Our programs also benefit the development of American leaders. Our US grantees have the opportunity to enroll in intensive language courses in Morocco to study Arabic, Darija and Tamazight. For our teachers, they immerse themselves in Moroccan schools, learning more about culture, history, and politics which they can bring back to the American classroom. In addition, our researchers work closely with Moroccan academic and non-governmental affiliates to enhance the breadth of scholarship on Morocco and the region. Following their Fulbright grants, we have had Americans who have gone on to become diplomats and other governmental leaders, leading scholars in their fields, consultants, business owners and lead scientists.

MACECE, through the Fulbright program, is well poised to build bridges, create meaningful exchanges and support cultural and academic dialogue which transcends borders. The past four decades have been prolific with alumni stories of advancing knowledge through service, cultural ambassadorship, long lasting friendship, collaboration, trust, diversity, and shared values.

3- Are you confident that the program provides equal access to international education opportunities both for Americans and Moroccans across the socioeconomic spectrum and helps bridge the gap in fields like science and technology mainly for women ?

The Commission upholds the highest standards of excellence, transparency, and ethics in its operating procedures and selection process.

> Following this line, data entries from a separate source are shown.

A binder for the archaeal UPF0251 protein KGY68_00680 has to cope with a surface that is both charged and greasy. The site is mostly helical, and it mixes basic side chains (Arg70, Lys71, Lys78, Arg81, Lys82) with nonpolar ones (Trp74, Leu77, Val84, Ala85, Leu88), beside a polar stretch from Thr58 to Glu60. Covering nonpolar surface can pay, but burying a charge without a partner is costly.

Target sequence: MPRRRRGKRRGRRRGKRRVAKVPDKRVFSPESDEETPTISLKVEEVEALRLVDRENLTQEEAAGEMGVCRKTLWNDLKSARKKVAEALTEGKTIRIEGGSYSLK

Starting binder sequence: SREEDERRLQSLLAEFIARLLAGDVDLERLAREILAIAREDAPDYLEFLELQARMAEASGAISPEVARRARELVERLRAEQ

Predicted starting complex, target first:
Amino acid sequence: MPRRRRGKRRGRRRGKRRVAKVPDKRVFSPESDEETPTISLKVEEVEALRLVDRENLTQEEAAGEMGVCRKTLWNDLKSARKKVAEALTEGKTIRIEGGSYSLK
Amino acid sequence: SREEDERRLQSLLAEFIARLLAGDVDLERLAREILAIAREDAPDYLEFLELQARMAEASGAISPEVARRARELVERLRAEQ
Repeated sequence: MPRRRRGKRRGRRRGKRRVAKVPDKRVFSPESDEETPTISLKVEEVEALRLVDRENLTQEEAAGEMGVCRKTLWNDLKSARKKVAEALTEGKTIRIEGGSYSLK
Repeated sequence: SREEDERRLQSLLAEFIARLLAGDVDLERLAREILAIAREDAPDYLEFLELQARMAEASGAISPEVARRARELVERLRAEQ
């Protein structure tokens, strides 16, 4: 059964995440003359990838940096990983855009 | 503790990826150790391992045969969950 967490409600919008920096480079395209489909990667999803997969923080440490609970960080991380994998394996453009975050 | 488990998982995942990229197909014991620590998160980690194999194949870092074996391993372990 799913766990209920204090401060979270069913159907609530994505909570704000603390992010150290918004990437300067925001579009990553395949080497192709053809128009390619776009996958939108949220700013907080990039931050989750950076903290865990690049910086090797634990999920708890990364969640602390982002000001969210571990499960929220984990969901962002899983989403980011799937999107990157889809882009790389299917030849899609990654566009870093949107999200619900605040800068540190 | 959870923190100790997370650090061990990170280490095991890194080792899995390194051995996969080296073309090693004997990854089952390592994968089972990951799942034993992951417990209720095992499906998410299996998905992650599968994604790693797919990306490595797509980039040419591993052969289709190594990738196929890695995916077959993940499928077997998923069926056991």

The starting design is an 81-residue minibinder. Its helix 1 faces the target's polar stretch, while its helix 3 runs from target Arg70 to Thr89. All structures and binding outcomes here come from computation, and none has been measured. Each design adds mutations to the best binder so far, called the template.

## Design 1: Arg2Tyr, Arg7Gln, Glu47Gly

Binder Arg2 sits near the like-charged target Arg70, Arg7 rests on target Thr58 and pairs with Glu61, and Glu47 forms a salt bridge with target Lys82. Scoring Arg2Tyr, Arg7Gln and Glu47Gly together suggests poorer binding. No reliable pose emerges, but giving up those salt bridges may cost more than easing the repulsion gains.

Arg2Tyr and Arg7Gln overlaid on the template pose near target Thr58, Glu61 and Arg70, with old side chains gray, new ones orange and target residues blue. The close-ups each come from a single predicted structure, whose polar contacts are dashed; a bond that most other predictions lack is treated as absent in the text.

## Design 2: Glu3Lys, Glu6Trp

We are committed to the values of the Fulbright program including diversity, equity, inclusion, and accessibility. Fulbright defines diversity as: “opportunities open to people regardless of their race, color, national origin, sex, age, religion, geographic location, socio-economic status, or disability.” MACECE therefore seeks to recruit a diverse and talented group of applicants for our programs. We value applications coming from underrepresented groups, disciplines, and regions of Morocco and the United States and we certainly value applications from women in the STEM fields.

In supporting these important values and upholding objectivity and an equal playing field, MACECE’s selection committees abide by precepts of inclusion, consistency, avoidance of conflicts of interest, transparency, nondiscrimination, and confidentiality.

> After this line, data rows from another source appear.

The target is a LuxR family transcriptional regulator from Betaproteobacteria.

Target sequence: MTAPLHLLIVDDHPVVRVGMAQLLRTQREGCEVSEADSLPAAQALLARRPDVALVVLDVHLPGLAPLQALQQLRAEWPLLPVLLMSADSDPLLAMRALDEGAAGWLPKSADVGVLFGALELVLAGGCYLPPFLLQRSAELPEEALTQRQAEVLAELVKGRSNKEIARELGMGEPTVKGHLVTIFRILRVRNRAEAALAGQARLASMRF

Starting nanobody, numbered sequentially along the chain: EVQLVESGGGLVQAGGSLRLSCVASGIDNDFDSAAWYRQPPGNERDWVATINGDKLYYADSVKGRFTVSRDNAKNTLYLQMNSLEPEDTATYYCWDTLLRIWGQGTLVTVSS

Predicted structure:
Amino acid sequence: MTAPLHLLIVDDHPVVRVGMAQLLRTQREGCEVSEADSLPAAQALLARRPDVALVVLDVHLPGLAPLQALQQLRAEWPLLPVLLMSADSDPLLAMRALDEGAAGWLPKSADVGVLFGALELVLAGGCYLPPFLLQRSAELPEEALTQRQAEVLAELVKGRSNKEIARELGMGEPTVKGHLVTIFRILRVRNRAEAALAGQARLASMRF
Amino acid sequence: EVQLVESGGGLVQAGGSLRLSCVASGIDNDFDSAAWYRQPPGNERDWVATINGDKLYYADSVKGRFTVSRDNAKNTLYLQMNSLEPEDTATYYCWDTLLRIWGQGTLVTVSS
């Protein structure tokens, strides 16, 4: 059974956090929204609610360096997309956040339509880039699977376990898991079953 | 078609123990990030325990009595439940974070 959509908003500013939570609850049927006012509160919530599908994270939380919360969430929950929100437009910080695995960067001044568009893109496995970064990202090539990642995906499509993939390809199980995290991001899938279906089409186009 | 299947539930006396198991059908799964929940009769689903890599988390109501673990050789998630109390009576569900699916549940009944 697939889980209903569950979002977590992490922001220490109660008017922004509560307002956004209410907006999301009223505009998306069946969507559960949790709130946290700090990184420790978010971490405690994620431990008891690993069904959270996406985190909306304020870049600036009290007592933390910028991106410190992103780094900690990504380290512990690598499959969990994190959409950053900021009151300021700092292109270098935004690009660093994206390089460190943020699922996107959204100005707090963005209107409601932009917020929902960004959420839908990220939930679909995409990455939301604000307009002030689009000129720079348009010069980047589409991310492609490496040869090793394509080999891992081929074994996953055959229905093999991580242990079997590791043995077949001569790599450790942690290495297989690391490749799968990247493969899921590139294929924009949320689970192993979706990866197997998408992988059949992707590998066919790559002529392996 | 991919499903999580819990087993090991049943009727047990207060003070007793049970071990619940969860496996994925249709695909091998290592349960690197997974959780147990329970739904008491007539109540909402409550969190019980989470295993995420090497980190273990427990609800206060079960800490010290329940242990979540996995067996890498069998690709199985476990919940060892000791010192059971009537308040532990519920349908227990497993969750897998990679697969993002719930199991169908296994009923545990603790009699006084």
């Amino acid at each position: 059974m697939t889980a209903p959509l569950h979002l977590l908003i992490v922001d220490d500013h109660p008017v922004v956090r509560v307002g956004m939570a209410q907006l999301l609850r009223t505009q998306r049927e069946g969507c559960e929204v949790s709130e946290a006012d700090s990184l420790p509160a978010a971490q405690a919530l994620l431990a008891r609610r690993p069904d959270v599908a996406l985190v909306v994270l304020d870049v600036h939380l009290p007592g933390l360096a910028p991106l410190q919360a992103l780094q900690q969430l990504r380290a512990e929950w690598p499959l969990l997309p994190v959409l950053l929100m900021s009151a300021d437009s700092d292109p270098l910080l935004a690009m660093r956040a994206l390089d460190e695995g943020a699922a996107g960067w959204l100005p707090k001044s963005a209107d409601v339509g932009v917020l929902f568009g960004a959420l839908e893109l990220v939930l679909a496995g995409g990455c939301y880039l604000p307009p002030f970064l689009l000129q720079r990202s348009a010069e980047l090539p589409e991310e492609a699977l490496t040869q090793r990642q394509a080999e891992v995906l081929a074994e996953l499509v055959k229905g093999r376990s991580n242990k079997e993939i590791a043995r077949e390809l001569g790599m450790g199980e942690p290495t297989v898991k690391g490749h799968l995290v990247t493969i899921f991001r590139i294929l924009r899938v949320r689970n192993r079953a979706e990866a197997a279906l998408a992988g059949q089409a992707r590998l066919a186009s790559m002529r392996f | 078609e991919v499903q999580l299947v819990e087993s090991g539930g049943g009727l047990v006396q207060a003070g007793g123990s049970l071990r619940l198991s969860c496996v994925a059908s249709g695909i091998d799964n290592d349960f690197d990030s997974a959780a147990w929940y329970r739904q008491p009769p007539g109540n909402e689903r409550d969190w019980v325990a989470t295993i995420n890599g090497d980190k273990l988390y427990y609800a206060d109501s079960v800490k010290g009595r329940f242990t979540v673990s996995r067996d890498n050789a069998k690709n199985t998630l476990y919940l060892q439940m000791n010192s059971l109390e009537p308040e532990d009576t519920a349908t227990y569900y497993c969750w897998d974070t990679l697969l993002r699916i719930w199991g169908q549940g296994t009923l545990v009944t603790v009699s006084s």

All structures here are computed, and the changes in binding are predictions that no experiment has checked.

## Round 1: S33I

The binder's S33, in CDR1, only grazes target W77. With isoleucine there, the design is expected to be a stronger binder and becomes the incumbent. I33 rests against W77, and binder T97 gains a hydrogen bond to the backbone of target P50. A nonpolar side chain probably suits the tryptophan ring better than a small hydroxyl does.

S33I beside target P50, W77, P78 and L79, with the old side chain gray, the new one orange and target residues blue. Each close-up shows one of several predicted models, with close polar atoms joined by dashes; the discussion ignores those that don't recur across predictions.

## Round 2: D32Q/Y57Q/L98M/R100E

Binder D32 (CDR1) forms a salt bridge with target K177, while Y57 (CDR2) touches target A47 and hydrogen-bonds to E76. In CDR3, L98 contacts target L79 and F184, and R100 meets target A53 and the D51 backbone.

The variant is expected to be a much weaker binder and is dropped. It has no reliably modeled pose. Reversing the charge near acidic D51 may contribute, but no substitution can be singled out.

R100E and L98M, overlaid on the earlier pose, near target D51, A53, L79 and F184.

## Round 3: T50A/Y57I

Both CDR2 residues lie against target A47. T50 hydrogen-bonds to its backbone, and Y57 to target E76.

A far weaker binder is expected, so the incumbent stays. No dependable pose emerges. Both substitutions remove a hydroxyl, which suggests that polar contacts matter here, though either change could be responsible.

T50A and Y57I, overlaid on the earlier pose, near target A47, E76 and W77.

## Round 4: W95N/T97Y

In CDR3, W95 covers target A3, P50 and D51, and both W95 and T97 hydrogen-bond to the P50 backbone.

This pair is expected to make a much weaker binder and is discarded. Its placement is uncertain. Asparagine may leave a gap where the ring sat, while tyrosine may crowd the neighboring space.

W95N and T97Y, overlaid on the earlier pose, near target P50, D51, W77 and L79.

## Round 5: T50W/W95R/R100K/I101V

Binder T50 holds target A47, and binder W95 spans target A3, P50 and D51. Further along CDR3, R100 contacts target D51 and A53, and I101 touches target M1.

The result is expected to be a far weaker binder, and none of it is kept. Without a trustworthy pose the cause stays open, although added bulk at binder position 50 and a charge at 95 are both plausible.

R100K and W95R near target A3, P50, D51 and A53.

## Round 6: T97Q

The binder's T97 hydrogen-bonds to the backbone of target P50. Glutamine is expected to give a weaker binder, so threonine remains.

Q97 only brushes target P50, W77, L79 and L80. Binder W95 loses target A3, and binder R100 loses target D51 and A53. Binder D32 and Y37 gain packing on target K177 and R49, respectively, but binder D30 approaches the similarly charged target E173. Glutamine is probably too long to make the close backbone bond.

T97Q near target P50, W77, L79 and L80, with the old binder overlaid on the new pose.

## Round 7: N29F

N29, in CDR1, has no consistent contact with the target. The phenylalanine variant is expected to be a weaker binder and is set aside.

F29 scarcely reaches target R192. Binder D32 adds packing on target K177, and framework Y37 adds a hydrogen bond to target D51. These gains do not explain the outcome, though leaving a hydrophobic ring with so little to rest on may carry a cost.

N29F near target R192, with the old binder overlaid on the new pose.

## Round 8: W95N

We have many current and past examples of Fulbright women and men in all disciplines including STEM.

We have Moroccan master’s and doctoral students in the US currently studying and researching in the fields of Fintech and Data Analytics, Animal Genetics, Molecular Biology, Environmental Sciences, Robotics and Artificial Intelligence, Geochemistry, Sustainable Agriculture, Solar Energy, and many others. Right now, one of our grantees is studying agribusiness at Texas A&M. When she graduates, she will do post-academic training as a marketing specialist at a dairy business where she will be performing milk price forecasting and economic analyses.

We have a doctoral student at the Aphasia Research Center at the University of Maryland College Park. She is working at the intersection of communication sciences and disorders (i.e., aphasia) and neurolinguistics. We have a PhD student from the United States who is working with the Pasteur Institute in Casablanca on investigating the evolutionary divergence of widespread African snake species.

We have another American researcher who was studying water management in the Draa Valley and how oasis farmers navigate water shortages. These are just some examples of our support for grants in the STEM fields (among others). In summary, the Commission remains enthusiastic in supporting a diverse array of fields, research topics and applicants.